A criada culta do capital-parlamentarismo: política, filosofia e fracasso em Badiou

A noção de fracasso na política adquire, de forma genérica, certa semelhança aos “processo de verdade” quando esbarram em “obstáculos históricos”. Esse “ponto” de ignição (grifo meu) é, na verdade, o momento de um “processo de verdade”, resultado de uma escolha binária, que decide, por sua vez, o curso de todo movimento em que o processo está sujeito.

Todo fracasso, a princípio, remete a uma interpretação equivocada sobre um determinado ponto. Todos podem ser encontrados em alguns desse pontos. Ele, o fracasso, é uma lição incorporada à universalidade, sempre positiva, na construção de uma verdade. Pode-se reconstituir o ponto no qual encontra-se a escolha inadequada.
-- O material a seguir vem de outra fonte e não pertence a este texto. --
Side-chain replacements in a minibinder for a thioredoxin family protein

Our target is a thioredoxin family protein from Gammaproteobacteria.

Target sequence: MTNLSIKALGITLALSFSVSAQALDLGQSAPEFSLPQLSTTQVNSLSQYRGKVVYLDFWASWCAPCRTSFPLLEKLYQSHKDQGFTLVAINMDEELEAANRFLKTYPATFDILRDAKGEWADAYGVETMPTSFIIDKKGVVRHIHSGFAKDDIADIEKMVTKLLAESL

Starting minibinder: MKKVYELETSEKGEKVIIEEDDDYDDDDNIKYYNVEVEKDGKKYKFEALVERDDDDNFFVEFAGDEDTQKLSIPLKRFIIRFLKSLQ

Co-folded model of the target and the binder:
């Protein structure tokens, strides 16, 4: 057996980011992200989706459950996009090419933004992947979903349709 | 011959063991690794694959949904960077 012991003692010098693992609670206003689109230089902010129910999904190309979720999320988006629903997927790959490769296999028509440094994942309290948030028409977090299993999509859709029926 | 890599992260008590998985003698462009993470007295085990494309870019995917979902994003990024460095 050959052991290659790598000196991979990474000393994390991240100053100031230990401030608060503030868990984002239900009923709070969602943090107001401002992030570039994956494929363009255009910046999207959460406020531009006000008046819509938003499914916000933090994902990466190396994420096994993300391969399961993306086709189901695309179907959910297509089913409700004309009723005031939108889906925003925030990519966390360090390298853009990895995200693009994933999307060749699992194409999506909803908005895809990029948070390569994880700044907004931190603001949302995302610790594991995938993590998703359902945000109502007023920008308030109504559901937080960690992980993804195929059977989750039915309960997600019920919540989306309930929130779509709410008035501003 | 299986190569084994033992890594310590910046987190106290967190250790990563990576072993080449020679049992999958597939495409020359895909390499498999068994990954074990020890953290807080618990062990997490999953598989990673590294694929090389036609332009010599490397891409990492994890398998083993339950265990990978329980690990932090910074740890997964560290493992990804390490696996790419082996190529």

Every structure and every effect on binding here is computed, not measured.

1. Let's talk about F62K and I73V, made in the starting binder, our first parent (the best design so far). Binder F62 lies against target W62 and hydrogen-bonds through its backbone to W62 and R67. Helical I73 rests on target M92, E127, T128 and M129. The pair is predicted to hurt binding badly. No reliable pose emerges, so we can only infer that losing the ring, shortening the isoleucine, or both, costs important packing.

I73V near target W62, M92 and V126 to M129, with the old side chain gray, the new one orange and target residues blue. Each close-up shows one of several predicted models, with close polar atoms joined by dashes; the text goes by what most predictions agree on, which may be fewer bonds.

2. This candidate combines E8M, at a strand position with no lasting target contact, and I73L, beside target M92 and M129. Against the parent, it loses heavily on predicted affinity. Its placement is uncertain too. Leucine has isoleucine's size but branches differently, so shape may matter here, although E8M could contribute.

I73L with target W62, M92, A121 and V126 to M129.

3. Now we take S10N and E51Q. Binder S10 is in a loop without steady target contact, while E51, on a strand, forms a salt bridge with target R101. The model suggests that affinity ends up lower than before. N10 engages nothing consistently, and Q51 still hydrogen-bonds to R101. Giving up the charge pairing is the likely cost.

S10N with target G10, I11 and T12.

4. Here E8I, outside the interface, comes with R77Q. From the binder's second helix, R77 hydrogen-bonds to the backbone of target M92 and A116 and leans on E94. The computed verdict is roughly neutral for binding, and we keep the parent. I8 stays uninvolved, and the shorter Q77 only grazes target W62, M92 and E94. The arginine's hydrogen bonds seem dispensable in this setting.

Em outras palavras, podemos encontrar este ponto, no qual o fracasso está situado, na “correlação entre uma decisão tática e um impasse estratégico” (pg. 13).

Devemos pensá-lo, segundo Badiou, de maneira topológica, ou seja, colocando o exemplo do “léxico militar” à parte, nas raízes do conceito de ponto (temporal e histórico) encontramos seu enunciado primeiro: o fracasso só ser pensado topologicamente, pois, “os pontos de um mundo formam um espaço topológico”.